- Problem to solve -
All of the listing is to be written out word for word, with the pictures left out.

- Records supplied -
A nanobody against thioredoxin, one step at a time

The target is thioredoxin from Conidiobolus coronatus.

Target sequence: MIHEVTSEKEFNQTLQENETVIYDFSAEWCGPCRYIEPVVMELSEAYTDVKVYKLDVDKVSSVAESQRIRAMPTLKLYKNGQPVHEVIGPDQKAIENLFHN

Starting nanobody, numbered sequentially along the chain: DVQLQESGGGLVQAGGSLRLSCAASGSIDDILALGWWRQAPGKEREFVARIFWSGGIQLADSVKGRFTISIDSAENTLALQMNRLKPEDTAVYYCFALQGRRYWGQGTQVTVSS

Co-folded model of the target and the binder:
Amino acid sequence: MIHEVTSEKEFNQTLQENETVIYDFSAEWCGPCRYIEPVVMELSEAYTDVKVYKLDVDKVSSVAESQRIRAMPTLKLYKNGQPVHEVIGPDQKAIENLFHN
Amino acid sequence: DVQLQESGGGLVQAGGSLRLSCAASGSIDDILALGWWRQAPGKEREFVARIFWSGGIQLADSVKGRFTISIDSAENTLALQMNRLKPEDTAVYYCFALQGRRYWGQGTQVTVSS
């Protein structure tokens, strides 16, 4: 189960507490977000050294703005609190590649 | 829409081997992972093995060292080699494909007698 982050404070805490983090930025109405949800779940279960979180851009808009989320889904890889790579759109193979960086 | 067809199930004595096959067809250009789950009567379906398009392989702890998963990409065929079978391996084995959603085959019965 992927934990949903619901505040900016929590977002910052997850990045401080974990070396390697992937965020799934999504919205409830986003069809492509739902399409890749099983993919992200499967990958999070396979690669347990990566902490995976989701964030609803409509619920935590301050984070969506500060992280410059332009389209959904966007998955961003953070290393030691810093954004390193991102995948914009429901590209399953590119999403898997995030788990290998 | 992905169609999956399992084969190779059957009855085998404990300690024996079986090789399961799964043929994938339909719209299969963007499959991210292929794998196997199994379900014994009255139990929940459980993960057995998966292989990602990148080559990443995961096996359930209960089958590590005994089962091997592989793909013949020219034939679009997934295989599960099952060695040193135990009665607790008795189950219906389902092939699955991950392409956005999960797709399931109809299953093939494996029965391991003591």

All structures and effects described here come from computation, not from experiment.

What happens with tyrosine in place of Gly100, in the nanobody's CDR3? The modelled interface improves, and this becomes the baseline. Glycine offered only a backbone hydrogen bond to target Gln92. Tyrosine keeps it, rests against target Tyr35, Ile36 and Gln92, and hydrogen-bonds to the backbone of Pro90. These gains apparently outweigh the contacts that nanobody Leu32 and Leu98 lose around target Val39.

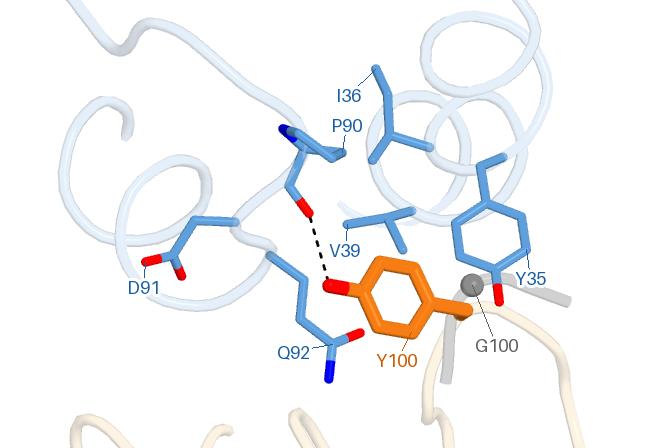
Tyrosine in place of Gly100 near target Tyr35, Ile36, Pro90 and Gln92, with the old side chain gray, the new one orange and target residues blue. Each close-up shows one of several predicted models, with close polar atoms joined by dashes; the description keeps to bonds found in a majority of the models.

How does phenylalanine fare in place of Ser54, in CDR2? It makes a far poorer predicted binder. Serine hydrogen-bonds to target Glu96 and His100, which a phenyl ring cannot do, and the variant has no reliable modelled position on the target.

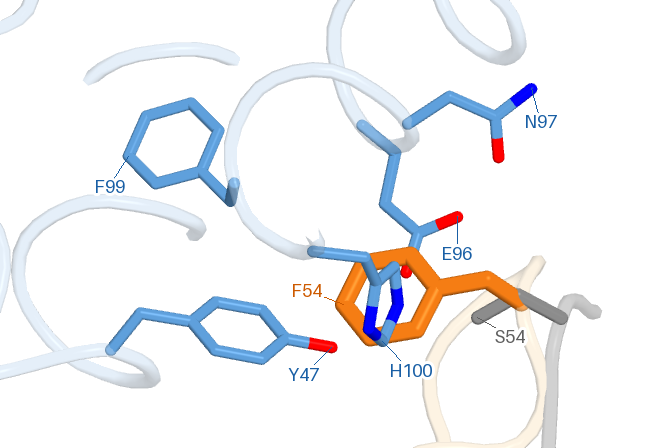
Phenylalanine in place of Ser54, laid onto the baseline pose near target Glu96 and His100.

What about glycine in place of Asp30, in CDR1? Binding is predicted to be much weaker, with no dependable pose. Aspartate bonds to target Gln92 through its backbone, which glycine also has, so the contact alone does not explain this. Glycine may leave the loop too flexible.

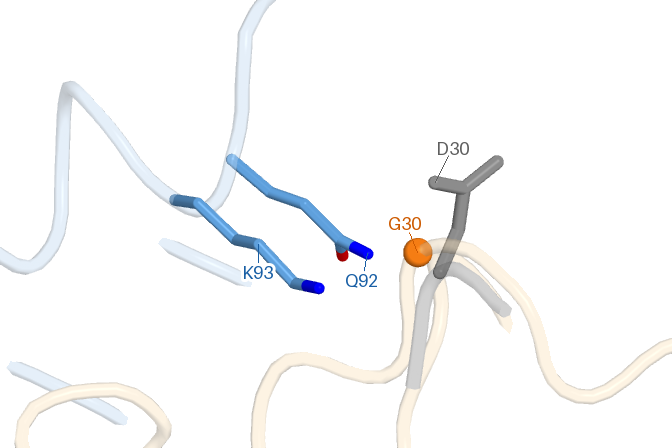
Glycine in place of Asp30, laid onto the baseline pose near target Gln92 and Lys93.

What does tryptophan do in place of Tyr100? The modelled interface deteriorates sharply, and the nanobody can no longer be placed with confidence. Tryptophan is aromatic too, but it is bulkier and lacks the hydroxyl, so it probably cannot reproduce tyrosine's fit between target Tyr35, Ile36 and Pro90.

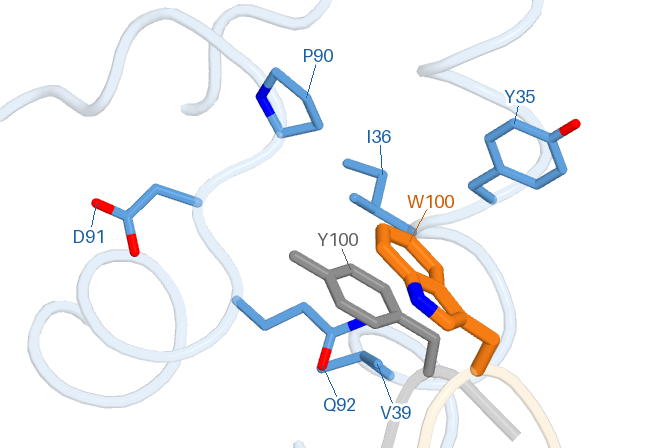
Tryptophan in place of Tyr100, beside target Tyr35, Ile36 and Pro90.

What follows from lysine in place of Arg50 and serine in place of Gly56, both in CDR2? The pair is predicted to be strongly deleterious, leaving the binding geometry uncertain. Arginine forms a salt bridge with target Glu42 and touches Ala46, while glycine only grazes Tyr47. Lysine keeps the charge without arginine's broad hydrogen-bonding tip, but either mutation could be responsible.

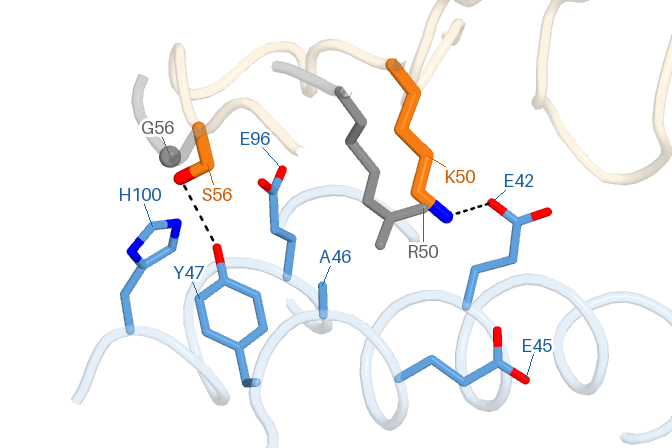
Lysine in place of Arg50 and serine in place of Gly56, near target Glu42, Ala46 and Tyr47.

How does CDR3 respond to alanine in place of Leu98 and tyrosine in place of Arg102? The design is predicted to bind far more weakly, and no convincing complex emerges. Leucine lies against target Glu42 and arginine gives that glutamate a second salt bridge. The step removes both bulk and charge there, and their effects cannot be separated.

- Response to this exercise -
A nanobody against thioredoxin, one step at a time

The target is thioredoxin from Conidiobolus coronatus.

Target sequence: MIHEVTSEKEFNQTLQENETVIYDFSAEWCGPCRYIEPVVMELSEAYTDVKVYKLDVDKVSSVAESQRIRAMPTLKLYKNGQPVHEVIGPDQKAIENLFHN

Starting nanobody, numbered sequentially along the chain: DVQLQESGGGLVQAGGSLRLSCAASGSIDDILALGWWRQAPGKEREFVARIFWSGGIQLADSVKGRFTISIDSAENTLALQMNRLKPEDTAVYYCFALQGRRYWGQGTQVTVSS

Co-folded model of the target and the binder:
Amino acid sequence: MIHEVTSEKEFNQTLQENETVIYDFSAEWCGPCRYIEPVVMELSEAYTDVKVYKLDVDKVSSVAESQRIRAMPTLKLYKNGQPVHEVIGPDQKAIENLFHN
Amino acid sequence: DVQLQESGGGLVQAGGSLRLSCAASGSIDDILALGWWRQAPGKEREFVARIFWSGGIQLADSVKGRFTISIDSAENTLALQMNRLKPEDTAVYYCFALQGRRYWGQGTQVTVSS
């Protein structure tokens, strides 16, 4: 189960507490977000050294703005609190590649 | 829409081997992972093995060292080699494909007698 982050404070805490983090930025109405949800779940279960979180851009808009989320889904890889790579759109193979960086 | 067809199930004595096959067809250009789950009567379906398009392989702890998963990409065929079978391996084995959603085959019965 992927934990949903619901505040900016929590977002910052997850990045401080974990070396390697992937965020799934999504919205409830986003069809492509739902399409890749099983993919992200499967990958999070396979690669347990990566902490995976989701964030609803409509619920935590301050984070969506500060992280410059332009389209959904966007998955961003953070290393030691810093954004390193991102995948914009429901590209399953590119999403898997995030788990290998 | 992905169609999956399992084969190779059957009855085998404990300690024996079986090789399961799964043929994938339909719209299969963007499959991210292929794998196997199994379900014994009255139990929940459980993960057995998966292989990602990148080559990443995961096996359930209960089958590590005994089962091997592989793909013949020219034939679009997934295989599960099952060695040193135990009665607790008795189950219906389902092939699955991950392409956005999960797709399931109809299953093939494996029965391991003591």

All structures and effects described here come from computation, not from experiment.

What happens with tyrosine in place of Gly100, in the nanobody's CDR3? The modelled interface improves, and this becomes the baseline. Glycine offered only a backbone hydrogen bond to target Gln92. Tyrosine keeps it, rests against target Tyr35, Ile36 and Gln92, and hydrogen-bonds to the backbone of Pro90. These gains apparently outweigh the contacts that nanobody Leu32 and Leu98 lose around target Val39.

Tyrosine in place of Gly100 near target Tyr35, Ile36, Pro90 and Gln92, with the old side chain gray, the new one orange and target residues blue. Each close-up shows one of several predicted models, with close polar atoms joined by dashes; the description keeps to bonds found in a majority of the models.

How does phenylalanine fare in place of Ser54, in CDR2? It makes a far poorer predicted binder. Serine hydrogen-bonds to target Glu96 and His100, which a phenyl ring cannot do, and the variant has no reliable modelled position on the target.

Phenylalanine in place of Ser54, laid onto the baseline pose near target Glu96 and His100.

What about glycine in place of Asp30, in CDR1? Binding is predicted to be much weaker, with no dependable pose. Aspartate bonds to target Gln92 through its backbone, which glycine also has, so the contact alone does not explain this. Glycine may leave the loop too flexible.

Glycine in place of Asp30, laid onto the baseline pose near target Gln92 and Lys93.

What does tryptophan do in place of Tyr100? The modelled interface deteriorates sharply, and the nanobody can no longer be placed with confidence. Tryptophan is aromatic too, but it is bulkier and lacks the hydroxyl, so it probably cannot reproduce tyrosine's fit between target Tyr35, Ile36 and Pro90.

Tryptophan in place of Tyr100, beside target Tyr35, Ile36 and Pro90.

What follows from lysine in place of Arg50 and serine in place of Gly56, both in CDR2? The pair is predicted to be strongly deleterious, leaving the binding geometry uncertain. Arginine forms a salt bridge with target Glu42 and touches Ala46, while glycine only grazes Tyr47. Lysine keeps the charge without arginine's broad hydrogen-bonding tip, but either mutation could be responsible.

Lysine in place of Arg50 and serine in place of Gly56, near target Glu42, Ala46 and Tyr47.

How does CDR3 respond to alanine in place of Leu98 and tyrosine in place of Arg102? The design is predicted to bind far more weakly, and no convincing complex emerges. Leucine lies against target Glu42 and arginine gives that glutamate a second salt bridge. The step removes both bulk and charge there, and their effects cannot be separated.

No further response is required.